For Ms Elliot, like many others, her initial decision not to have children has been constantly reviewed. "I have gone through a period as I have approached the end of my fertile life when I have wondered whether I made the wrong decision. But after a lot of thought, I have come to the same conclusion. Now I'm 42 I don't think I am going to change my mind."

Lysette Butler, 38, from Morden in Essex, likewise re-examined her decision when, three years ago, she chose to have a hysterectomy sooner than her medical condition made strictly necessary. "After I had the hysterectomy, lots of people were wondering whether I would have regrets. So I waited for all these feelings. They never came. In three years, there has never been a day when I have thought, `God, what have I done?'"
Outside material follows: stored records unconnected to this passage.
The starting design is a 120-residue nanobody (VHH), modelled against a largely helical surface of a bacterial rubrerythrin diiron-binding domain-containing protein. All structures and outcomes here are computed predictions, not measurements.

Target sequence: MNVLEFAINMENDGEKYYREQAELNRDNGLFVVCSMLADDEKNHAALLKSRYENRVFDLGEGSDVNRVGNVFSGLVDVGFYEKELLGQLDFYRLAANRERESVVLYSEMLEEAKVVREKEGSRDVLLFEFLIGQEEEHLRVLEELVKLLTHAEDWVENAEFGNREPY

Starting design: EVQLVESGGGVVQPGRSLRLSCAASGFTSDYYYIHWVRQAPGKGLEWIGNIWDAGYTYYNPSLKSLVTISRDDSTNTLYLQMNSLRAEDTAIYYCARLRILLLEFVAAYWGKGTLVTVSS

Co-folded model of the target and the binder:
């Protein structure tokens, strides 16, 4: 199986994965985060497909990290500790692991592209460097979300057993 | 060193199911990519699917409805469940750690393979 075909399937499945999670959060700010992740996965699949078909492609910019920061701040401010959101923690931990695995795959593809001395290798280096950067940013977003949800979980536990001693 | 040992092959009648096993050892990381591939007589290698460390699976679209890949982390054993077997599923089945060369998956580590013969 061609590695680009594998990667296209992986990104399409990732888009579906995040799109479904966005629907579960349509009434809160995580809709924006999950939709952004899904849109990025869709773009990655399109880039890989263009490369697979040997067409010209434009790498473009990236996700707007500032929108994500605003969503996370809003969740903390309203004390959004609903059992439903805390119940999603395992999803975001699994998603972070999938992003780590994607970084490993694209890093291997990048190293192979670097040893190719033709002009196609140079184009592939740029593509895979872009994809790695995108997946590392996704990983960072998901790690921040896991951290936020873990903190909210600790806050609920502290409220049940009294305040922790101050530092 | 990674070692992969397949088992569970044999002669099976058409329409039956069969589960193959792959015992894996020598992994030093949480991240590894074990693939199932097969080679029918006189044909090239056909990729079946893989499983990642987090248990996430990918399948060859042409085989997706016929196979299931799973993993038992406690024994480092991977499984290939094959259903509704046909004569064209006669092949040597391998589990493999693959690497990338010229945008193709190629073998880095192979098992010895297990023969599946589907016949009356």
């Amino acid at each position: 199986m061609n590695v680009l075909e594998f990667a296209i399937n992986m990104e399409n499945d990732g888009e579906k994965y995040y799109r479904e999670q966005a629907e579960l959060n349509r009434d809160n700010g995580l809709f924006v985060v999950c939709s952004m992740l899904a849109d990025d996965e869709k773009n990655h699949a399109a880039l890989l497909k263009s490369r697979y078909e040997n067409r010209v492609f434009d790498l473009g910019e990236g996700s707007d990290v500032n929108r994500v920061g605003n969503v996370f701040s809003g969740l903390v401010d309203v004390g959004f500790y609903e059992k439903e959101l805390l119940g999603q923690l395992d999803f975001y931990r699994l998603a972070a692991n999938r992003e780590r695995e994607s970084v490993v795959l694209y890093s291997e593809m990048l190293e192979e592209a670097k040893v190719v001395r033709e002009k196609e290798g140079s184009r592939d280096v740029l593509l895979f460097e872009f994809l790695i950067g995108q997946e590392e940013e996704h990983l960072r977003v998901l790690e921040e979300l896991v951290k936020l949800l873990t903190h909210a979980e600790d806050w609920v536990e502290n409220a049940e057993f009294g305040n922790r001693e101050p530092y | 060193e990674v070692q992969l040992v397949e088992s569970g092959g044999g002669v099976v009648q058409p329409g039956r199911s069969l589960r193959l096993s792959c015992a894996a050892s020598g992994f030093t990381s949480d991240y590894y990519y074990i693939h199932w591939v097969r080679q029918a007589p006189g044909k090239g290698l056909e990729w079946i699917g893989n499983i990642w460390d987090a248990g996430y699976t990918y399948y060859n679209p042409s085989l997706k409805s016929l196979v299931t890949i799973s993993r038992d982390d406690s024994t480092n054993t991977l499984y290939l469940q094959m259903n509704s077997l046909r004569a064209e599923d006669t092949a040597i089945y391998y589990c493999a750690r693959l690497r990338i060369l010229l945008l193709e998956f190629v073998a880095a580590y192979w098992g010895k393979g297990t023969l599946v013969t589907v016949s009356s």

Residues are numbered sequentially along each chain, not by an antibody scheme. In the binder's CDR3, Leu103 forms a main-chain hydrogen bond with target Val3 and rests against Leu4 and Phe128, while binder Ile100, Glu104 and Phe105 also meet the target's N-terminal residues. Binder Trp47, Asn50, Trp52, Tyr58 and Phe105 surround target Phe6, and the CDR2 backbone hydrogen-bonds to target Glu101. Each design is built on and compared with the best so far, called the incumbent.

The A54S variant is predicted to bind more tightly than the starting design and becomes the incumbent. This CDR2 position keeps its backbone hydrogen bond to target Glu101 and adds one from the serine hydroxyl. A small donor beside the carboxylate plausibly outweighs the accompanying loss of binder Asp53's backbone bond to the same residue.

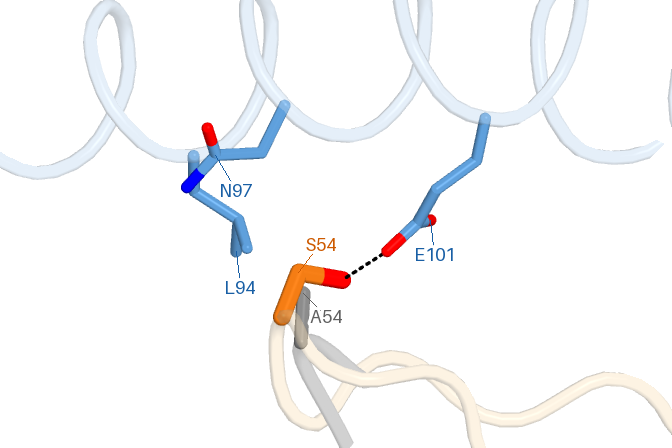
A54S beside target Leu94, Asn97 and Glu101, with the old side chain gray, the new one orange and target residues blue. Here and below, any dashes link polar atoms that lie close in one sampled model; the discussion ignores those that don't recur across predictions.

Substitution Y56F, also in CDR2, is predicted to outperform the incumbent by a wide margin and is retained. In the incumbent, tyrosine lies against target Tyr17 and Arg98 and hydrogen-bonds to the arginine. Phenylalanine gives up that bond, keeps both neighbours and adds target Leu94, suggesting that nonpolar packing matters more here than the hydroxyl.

Mrs Butler, who manages the gynaecology unit of an NHS hospital, has been married for 14 years to Barry, a retail manager. Like other couples, they protest that they had normal, happy childhoods, that they like children, but that they also enjoy handing them back when they have been babysitting. She says that society is becoming more tolerant of childlessness, but still some people feel hounded.

"People should leave us to make our own choices. No one else has to live with our choice. I think we should have the right to ask people why they want children and expect them to have proper answers. I suspect a lot of people do not have a good reason."